WORK INSTRUCTION:
Return the lines of the data below in which the string "hydrogen" occurs.

※

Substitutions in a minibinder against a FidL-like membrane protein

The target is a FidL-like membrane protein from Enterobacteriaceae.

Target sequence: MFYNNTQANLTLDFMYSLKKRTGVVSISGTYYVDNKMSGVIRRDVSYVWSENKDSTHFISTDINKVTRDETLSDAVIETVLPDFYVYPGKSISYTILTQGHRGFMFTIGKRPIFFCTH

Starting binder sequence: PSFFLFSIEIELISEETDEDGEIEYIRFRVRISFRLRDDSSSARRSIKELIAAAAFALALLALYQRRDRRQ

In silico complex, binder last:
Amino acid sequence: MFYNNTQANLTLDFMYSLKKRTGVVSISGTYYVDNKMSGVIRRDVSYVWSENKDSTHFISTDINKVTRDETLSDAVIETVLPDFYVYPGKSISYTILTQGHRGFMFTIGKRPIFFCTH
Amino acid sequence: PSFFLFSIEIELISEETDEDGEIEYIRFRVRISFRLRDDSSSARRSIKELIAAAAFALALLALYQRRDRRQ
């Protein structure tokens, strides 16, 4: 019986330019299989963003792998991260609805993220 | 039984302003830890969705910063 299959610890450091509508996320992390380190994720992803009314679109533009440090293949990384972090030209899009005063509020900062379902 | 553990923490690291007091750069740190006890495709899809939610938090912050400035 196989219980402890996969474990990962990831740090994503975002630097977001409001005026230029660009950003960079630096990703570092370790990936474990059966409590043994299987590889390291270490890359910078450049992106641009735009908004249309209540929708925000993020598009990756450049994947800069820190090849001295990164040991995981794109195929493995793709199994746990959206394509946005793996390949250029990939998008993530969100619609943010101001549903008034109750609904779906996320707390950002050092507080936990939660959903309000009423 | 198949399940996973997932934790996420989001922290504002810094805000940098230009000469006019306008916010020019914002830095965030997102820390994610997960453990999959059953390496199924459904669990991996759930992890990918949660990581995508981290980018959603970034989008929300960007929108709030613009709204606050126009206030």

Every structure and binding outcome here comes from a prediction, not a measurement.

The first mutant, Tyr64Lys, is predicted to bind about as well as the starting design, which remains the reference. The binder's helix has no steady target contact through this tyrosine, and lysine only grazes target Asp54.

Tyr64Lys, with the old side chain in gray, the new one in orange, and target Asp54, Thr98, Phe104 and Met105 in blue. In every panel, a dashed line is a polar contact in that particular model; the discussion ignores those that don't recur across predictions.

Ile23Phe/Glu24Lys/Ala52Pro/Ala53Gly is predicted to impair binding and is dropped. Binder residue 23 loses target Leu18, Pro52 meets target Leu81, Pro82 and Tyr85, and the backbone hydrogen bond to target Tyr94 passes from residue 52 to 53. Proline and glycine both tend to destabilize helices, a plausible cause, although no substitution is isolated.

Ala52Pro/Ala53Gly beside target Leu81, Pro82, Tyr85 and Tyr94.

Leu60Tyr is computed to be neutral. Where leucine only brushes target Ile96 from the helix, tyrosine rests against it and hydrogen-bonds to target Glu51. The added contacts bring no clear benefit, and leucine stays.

※

RESULT FOR THIS EXERCISE:
Ile23Phe/Glu24Lys/Ala52Pro/Ala53Gly is predicted to impair binding and is dropped. Binder residue 23 loses target Leu18, Pro52 meets target Leu81, Pro82 and Tyr85, and the backbone hydrogen bond to target Tyr94 passes from residue 52 to 53. Proline and glycine both tend to destabilize helices, a plausible cause, although no substitution is isolated.
Leu60Tyr is computed to be neutral. Where leucine only brushes target Ile96 from the helix, tyrosine rests against it and hydrogen-bonds to target Glu51. The added contacts bring no clear benefit, and leucine stays.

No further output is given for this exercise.